Dataset records section start

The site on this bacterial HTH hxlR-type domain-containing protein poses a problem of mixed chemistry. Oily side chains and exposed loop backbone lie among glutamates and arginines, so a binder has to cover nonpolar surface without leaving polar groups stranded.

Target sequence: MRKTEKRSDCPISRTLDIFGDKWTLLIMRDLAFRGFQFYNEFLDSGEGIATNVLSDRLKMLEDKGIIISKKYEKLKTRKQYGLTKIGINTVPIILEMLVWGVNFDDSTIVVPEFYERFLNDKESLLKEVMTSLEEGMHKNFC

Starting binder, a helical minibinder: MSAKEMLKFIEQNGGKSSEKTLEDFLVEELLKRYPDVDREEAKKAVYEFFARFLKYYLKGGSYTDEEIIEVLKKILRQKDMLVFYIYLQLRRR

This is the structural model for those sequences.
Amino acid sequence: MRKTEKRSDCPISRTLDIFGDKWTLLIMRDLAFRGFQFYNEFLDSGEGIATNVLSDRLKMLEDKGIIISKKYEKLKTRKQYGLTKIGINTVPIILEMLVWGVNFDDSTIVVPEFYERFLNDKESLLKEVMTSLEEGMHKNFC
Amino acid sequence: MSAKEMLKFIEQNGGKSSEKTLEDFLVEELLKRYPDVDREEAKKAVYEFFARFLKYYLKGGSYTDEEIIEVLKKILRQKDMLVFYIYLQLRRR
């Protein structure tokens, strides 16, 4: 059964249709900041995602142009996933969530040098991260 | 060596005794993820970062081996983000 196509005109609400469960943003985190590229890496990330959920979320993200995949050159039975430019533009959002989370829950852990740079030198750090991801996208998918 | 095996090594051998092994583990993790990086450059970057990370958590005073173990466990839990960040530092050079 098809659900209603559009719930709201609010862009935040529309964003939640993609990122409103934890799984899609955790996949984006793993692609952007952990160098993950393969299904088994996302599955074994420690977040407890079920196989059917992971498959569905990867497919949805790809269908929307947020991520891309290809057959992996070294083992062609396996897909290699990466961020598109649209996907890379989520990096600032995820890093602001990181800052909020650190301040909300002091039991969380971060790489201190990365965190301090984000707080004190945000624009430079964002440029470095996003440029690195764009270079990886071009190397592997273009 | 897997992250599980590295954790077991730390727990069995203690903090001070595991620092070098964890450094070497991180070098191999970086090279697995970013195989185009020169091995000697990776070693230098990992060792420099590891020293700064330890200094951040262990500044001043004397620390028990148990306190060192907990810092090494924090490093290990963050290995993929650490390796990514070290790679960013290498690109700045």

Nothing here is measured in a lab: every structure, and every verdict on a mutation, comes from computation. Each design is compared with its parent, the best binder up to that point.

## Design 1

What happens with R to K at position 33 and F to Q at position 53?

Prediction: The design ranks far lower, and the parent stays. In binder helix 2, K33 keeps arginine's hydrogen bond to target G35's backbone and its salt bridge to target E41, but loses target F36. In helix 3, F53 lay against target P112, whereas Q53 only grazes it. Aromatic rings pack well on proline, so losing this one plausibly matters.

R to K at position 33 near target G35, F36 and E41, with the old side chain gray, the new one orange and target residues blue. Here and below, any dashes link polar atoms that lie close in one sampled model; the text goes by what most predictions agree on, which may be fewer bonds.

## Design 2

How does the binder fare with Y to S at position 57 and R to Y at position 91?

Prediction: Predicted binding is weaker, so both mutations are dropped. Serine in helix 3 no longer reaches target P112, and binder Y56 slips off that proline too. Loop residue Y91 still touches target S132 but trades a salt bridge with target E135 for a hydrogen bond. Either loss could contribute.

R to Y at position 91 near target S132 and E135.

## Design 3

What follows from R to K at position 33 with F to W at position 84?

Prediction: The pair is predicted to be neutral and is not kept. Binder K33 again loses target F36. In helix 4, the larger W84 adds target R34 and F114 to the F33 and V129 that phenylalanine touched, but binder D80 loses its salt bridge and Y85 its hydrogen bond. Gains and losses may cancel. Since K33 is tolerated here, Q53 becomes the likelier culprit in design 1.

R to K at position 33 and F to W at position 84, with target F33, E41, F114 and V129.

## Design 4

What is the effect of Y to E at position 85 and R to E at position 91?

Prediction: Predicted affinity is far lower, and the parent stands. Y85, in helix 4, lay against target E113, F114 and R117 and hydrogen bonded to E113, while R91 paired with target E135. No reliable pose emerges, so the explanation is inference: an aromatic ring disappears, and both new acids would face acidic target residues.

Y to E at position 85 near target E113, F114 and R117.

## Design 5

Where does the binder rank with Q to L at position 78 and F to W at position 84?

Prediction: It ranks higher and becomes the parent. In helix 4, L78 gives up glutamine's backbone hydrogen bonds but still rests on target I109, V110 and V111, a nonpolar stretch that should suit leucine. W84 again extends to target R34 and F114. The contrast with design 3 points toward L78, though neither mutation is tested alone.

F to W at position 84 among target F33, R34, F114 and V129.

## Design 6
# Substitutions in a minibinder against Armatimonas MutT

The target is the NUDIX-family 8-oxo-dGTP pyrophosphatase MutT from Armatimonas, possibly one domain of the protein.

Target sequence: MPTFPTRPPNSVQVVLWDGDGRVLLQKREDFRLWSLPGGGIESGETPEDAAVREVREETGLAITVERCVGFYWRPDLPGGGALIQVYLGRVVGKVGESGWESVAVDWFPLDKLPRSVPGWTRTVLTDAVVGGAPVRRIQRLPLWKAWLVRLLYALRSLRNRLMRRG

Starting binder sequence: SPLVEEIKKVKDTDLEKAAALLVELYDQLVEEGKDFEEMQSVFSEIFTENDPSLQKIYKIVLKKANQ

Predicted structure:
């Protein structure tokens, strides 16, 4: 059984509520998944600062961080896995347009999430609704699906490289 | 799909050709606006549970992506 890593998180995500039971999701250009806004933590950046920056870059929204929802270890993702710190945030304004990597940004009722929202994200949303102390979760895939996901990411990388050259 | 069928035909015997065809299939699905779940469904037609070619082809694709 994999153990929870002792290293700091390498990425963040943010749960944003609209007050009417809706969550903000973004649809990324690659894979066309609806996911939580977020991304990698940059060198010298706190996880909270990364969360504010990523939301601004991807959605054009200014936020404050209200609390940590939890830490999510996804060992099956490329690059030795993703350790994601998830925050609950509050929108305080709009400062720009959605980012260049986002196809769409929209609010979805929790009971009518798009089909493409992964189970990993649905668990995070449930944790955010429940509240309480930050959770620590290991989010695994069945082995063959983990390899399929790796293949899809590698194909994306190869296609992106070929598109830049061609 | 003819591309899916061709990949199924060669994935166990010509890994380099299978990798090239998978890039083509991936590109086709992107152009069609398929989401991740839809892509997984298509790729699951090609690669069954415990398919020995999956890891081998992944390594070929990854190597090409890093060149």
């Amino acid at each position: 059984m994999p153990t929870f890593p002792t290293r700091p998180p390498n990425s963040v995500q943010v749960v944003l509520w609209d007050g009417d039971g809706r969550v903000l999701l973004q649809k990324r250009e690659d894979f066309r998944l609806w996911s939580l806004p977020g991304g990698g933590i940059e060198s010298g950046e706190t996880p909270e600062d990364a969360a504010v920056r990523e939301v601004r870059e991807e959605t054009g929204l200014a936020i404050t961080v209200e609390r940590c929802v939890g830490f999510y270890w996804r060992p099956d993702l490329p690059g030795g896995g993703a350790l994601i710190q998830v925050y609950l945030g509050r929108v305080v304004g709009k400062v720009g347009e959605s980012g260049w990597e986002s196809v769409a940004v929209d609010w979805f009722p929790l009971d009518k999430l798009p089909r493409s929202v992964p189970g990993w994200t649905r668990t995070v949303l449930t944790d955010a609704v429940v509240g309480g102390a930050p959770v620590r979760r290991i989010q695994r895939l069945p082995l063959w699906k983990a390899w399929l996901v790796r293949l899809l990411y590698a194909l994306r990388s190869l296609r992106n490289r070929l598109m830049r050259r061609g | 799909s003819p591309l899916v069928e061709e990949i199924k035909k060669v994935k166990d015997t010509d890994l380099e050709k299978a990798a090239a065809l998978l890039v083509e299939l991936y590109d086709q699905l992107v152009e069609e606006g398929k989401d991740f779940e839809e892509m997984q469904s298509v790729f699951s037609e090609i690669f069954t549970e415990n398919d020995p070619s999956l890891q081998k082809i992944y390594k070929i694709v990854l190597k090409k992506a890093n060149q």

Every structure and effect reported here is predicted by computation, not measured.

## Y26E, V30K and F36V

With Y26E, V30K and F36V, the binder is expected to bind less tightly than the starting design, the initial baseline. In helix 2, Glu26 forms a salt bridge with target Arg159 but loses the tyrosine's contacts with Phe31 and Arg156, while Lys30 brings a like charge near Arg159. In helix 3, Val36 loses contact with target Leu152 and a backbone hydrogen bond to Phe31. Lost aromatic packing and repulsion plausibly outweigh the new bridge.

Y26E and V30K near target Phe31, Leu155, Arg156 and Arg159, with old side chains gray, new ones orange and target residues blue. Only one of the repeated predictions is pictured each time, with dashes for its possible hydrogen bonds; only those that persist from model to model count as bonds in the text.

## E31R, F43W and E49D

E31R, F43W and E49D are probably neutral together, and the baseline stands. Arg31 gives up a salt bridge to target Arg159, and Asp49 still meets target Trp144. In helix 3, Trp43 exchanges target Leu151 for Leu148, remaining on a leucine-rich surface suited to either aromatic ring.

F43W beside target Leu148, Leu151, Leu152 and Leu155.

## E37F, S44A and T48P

Dataset records section end

What is needed:
Begin at the line that has "What happens with" in the entries above; stop after the line that has "How does the". Transcribe exactly those lines and no others.

Response area:
What happens with R to K at position 33 and F to Q at position 53?

Prediction: The design ranks far lower, and the parent stays. In binder helix 2, K33 keeps arginine's hydrogen bond to target G35's backbone and its salt bridge to target E41, but loses target F36. In helix 3, F53 lay against target P112, whereas Q53 only grazes it. Aromatic rings pack well on proline, so losing this one plausibly matters.

R to K at position 33 near target G35, F36 and E41, with the old side chain gray, the new one orange and target residues blue. Here and below, any dashes link polar atoms that lie close in one sampled model; the text goes by what most predictions agree on, which may be fewer bonds.

## Design 2

How does the binder fare with Y to S at position 57 and R to Y at position 91?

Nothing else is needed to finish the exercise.